A simple and efficient method to visualize and quantify the efficiency of chromosomal mutations from genome editing.

Genome editing with designer nucleases such as TALEN and CRISPR/Cas enzymes has broad applications. Delivery of these designer nucleases into organisms induces various genetic mutations including deletions, insertions and nucleotide substitutions. Characterizing those mutations is critical for evaluating the efficacy and specificity of targeted genome editing. While a number of methods have been developed to identify the mutations, none other than sequencing allows the identification of the most desired mutations, i.e., out-of-frame insertions/deletions that disrupt genes.
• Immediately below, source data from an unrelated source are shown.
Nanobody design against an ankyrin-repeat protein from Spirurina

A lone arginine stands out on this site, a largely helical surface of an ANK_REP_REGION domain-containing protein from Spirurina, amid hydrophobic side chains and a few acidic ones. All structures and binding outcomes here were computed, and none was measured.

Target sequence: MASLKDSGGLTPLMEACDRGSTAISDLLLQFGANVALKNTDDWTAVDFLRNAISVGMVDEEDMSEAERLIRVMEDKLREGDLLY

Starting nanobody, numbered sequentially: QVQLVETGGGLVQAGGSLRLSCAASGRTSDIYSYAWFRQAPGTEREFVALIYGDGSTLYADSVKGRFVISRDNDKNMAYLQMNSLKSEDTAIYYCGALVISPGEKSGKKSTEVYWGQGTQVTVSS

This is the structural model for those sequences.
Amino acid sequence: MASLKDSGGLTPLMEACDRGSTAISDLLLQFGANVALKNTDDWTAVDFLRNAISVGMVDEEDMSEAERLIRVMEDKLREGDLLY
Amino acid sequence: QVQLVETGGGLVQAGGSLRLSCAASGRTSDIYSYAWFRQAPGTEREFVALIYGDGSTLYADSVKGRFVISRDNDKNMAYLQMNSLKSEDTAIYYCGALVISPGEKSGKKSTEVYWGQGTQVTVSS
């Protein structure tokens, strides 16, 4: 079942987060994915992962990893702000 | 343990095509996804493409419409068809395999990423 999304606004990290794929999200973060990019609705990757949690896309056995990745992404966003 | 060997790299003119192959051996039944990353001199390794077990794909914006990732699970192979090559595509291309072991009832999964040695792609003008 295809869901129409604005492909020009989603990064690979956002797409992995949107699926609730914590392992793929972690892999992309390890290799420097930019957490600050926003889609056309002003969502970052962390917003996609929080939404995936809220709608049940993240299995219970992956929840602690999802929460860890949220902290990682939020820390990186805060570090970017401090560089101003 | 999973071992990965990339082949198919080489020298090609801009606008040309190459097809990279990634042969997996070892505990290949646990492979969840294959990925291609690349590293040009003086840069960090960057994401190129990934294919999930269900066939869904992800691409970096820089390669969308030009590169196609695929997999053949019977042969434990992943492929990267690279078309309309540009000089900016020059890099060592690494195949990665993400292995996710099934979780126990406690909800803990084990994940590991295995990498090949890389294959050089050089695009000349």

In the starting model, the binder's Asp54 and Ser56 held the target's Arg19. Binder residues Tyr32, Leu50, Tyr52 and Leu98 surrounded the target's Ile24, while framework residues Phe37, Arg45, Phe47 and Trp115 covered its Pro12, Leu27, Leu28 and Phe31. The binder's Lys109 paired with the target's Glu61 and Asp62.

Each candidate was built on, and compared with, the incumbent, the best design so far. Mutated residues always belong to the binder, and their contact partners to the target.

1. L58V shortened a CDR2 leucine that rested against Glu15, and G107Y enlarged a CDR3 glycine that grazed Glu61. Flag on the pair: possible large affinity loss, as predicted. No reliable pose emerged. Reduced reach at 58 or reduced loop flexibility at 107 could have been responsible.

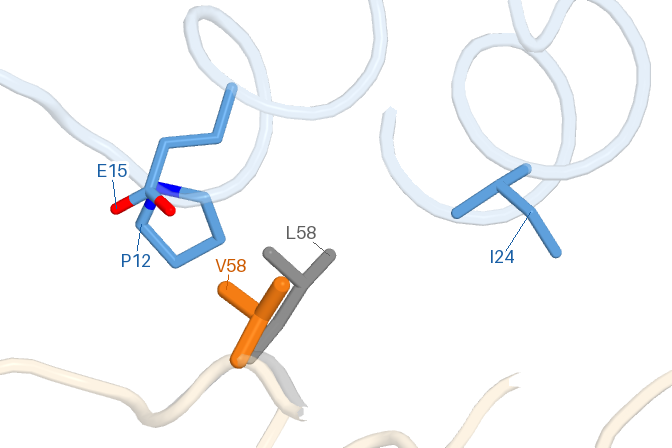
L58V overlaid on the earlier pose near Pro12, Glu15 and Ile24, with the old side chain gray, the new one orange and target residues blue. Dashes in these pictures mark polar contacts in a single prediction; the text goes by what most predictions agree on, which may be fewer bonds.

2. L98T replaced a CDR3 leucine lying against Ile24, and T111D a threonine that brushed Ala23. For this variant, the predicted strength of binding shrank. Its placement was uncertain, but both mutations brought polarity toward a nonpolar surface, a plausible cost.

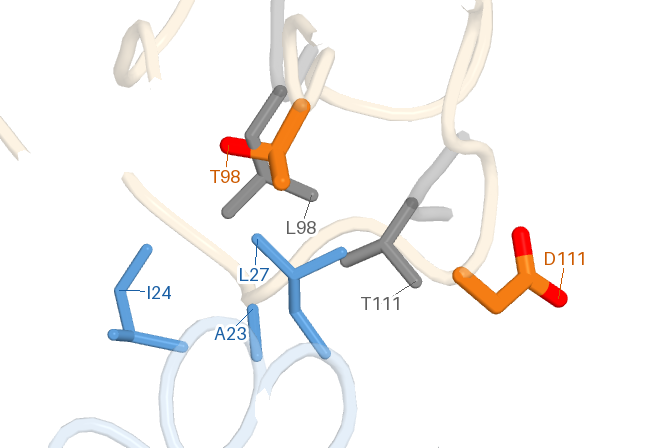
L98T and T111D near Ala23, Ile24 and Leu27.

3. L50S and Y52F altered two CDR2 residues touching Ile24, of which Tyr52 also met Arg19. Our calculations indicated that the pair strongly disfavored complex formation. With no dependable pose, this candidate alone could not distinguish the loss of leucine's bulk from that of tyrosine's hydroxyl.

Here we report a simple and efficient method to visualize and quantify the efficiency of genomic mutations induced by genome-editing. Our approach is based on the expression of a two-color fusion protein in a vector that allows the insertion of the edited region in the genome in between the two color moieties. We show that our approach not only easily identifies developing animals with desired mutations but also efficiently quantifies the mutation rate in vivo. Furthermore, by using LacZα and GFP as the color moieties, our approach can even eliminate the need for a fluorescent microscope, allowing the analysis with simple bright field visualization. Such an approach will greatly simplify the screen for effective genome-editing enzymes and identify the desired mutant cells/animals.